Like recently, the fuel for the electric automaker’s stock is a big call from Piper Sandler, which raised Tesla’s price target to $928 per share, the highest on Wall Street, according to FactSet.
Ironically, Tesla blew through that annual forecast in a single day on Wednesday with its surge.
One analyst believes that the Federal Reserve is helping Tesla to reach such lofty heights by cutting rates in 2019 and injecting liquidity into repo markets.
What often happens is that speculators and traders are able to borrow money for less and carry out strategies that would garner elevated returns. As a result, that return generates momentum in a stock like Tesla that can punish intense short-sellers betting against the stock. The shorts race to cover their positions, which further drives the stock higher.
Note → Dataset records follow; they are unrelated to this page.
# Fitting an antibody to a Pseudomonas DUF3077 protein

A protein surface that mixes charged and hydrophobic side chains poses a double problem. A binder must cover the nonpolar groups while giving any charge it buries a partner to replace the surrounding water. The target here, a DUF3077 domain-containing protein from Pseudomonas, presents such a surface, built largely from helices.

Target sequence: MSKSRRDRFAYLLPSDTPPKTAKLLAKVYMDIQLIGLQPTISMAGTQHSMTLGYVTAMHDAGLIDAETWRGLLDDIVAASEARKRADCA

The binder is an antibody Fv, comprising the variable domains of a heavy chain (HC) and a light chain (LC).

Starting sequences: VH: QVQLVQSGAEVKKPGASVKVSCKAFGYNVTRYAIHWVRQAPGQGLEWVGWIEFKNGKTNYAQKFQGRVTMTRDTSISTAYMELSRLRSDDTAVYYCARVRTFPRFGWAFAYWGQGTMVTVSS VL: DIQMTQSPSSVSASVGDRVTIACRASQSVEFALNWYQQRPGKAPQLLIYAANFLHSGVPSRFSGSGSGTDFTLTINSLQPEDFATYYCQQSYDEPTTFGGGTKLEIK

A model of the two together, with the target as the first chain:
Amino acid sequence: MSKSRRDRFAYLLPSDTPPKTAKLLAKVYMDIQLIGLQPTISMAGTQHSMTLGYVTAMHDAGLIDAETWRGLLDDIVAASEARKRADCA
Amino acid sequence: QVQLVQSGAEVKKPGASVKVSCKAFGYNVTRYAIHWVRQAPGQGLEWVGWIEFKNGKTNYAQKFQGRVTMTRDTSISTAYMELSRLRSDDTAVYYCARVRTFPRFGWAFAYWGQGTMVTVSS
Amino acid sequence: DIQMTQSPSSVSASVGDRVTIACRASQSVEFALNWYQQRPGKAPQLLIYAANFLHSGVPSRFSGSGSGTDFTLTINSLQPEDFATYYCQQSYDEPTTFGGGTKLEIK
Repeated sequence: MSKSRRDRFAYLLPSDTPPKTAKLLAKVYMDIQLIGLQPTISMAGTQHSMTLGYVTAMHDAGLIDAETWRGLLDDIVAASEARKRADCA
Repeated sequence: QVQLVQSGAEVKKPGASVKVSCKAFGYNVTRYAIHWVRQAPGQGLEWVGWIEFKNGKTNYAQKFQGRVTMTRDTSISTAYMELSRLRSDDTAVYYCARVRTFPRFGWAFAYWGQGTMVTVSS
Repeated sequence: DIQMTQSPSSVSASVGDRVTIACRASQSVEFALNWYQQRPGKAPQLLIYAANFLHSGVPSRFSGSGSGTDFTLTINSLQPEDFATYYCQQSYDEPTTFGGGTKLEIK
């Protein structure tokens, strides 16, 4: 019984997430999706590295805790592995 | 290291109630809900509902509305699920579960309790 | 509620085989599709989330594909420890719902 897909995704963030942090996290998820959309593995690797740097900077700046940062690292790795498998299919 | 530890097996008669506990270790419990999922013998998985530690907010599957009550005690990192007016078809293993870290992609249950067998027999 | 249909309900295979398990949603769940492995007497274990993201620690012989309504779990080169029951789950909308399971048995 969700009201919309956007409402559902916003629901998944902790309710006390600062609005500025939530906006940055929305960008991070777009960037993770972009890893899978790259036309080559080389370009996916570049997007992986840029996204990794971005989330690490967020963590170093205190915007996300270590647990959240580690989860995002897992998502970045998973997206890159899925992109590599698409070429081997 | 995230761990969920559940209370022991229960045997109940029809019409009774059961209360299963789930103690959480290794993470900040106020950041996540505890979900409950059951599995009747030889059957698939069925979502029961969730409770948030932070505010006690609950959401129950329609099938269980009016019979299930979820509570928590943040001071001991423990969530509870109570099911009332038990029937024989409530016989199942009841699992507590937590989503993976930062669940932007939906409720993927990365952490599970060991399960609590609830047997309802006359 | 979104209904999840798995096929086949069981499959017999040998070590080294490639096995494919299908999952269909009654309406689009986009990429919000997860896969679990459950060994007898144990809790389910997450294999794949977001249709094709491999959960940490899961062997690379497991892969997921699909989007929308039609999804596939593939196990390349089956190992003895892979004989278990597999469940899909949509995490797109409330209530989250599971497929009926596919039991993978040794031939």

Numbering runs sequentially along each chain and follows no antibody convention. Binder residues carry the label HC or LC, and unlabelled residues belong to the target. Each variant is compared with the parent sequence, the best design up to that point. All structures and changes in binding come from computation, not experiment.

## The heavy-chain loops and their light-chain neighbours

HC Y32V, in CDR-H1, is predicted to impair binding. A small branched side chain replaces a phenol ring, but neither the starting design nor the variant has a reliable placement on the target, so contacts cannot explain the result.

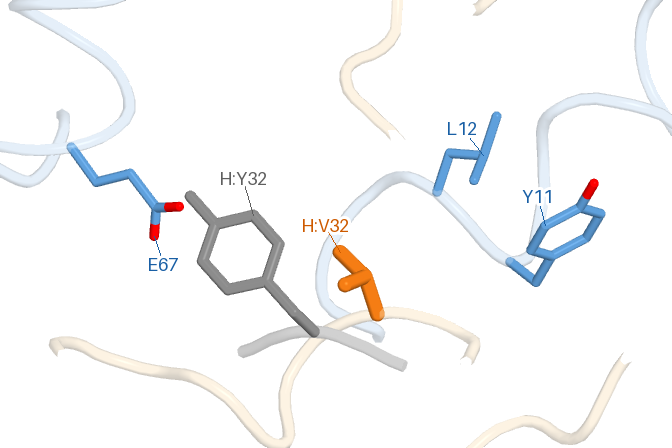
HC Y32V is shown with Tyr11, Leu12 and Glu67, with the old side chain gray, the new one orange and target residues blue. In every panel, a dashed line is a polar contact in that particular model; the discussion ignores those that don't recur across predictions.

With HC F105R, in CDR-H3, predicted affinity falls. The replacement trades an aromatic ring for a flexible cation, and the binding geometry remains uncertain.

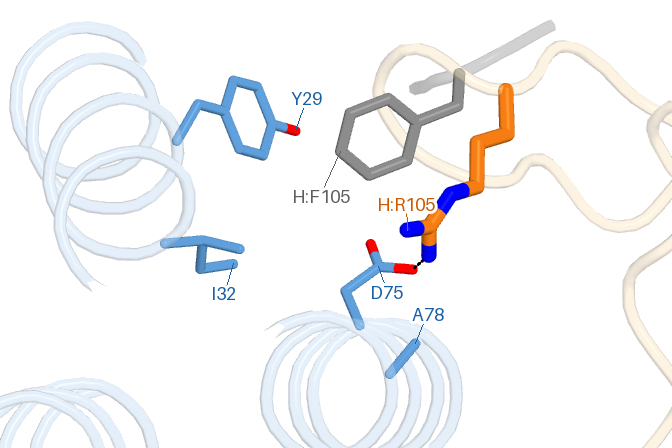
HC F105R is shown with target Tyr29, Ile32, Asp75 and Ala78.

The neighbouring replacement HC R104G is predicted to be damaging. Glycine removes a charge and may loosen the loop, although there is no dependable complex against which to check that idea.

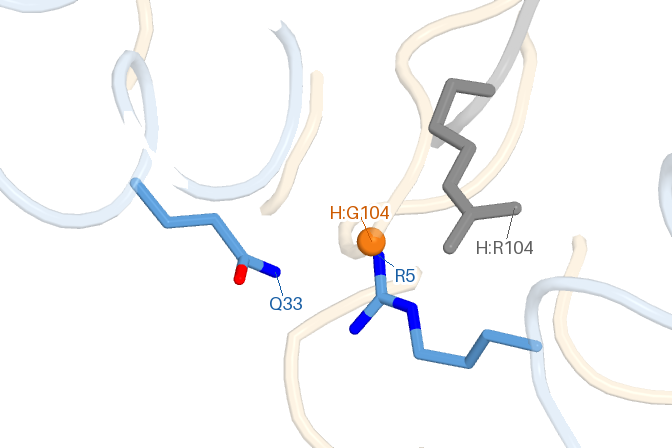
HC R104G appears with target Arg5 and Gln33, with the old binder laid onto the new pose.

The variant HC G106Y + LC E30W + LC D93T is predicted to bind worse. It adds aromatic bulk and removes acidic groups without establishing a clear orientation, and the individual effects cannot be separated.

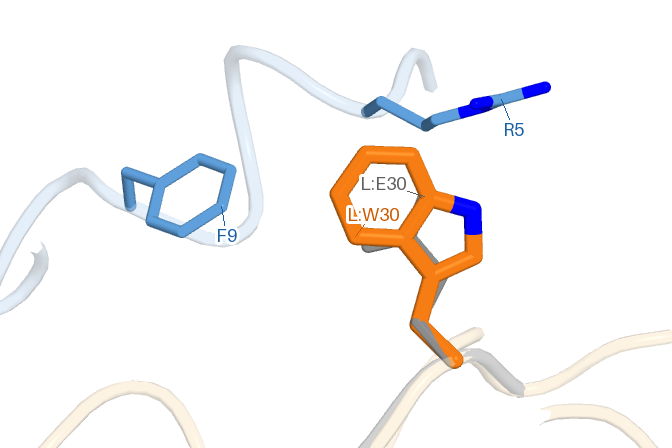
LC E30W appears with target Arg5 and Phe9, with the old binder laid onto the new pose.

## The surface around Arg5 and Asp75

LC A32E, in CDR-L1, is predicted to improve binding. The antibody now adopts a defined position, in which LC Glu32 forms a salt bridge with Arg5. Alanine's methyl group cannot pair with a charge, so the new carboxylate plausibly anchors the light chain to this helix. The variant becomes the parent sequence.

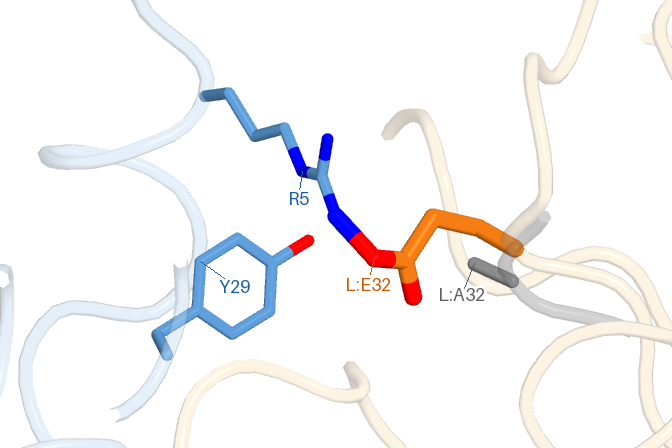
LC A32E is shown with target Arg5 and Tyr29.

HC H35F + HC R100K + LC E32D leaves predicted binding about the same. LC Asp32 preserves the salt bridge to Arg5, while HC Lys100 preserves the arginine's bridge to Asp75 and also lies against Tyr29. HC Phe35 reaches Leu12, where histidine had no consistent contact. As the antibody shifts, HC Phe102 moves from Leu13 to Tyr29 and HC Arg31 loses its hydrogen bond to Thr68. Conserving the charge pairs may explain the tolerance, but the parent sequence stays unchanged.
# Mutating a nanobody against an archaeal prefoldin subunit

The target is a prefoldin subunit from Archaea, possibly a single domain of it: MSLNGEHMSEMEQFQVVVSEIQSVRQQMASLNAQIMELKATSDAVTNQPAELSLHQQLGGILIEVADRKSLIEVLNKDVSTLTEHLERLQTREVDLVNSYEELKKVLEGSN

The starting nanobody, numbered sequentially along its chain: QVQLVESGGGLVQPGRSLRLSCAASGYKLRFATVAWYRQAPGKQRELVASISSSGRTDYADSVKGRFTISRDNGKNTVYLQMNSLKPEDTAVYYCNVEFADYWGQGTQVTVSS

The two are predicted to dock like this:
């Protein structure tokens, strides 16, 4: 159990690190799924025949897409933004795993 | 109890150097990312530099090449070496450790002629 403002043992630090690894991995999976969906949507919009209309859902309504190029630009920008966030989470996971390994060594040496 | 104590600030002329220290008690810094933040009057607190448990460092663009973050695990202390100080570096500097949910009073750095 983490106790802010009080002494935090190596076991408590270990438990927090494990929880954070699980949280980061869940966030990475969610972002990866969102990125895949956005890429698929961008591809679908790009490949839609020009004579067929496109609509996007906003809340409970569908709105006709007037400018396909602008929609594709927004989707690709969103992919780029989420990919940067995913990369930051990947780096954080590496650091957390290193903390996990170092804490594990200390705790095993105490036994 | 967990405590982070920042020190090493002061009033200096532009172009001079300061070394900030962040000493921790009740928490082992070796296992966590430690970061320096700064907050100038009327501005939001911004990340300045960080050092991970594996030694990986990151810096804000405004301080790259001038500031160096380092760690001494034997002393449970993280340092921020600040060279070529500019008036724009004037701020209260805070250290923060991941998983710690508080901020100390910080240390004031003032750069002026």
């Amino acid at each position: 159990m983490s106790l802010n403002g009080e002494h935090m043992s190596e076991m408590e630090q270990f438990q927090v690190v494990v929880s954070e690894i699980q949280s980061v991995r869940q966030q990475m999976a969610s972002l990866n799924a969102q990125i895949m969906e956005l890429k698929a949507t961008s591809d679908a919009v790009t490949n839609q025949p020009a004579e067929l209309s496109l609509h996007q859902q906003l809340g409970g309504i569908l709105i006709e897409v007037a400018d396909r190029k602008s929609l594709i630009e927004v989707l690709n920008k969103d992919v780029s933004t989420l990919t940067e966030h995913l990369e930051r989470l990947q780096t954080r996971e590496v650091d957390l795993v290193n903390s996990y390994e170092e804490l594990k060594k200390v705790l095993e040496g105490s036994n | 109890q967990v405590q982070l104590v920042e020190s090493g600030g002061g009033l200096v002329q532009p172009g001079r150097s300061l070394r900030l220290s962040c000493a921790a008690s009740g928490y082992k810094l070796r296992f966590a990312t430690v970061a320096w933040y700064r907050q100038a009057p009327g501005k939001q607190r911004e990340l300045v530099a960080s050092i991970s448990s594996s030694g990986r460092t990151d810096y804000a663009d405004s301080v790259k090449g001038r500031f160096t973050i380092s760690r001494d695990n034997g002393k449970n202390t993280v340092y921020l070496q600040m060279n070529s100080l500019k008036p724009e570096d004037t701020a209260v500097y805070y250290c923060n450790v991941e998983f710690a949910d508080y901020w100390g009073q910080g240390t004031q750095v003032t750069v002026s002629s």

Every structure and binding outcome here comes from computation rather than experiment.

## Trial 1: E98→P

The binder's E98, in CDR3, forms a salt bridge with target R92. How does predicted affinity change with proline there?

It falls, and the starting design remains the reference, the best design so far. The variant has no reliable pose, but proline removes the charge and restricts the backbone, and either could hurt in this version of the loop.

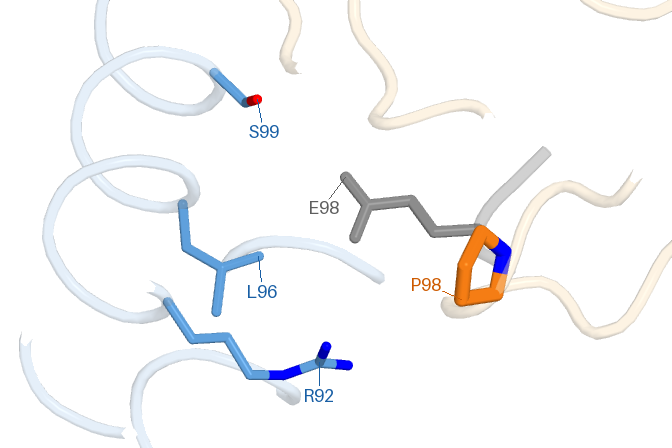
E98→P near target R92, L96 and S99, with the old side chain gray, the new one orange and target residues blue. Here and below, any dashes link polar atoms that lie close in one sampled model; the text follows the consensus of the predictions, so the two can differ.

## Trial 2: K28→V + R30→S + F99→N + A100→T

“Absolutely,” Invesco strategist Tim Horsburgh said on Yahoo Finance’s The First Trade when asked if rampant liquidity in the system is helping a high-flying tech stock like Tesla. “When you are in this type of environment where you have a lot of liquidity out there, especially with the Fed’s action in the fall you have the right conditions that when you have a good story it gives it [a stock like Tesla]a lot of momentum.”
As of earlier this month, the company was valued at over $150 billion, and has only grown since then, breaching the second market capitalization threshold for Musk to earn the massive bonus he negotiated with the company for hitting goals. If the company continues to tread water above that valuation, Musk could be qualified to receive an even more massive payout in roughly six months.
A market valuation of $650 billion would put Tesla in the conversation with tech behemoths like Amazon (AMZN), Microsoft (MSFT), and Google (GOOGL). Tesla’s market cap would be over 13 times the size of GM’s (GM) current $47.7 billion valuation.
For investors looking for ETFs to play Tesla, the ARK Industrial Innovation ETF (ARKQ ), VanEck Vectors Low Carbon Energy ETF (SMOG), and First Trust NASDAQ Clean Edge Green Energy Index Fund (QCLN ) all have healthy allocations of the stock.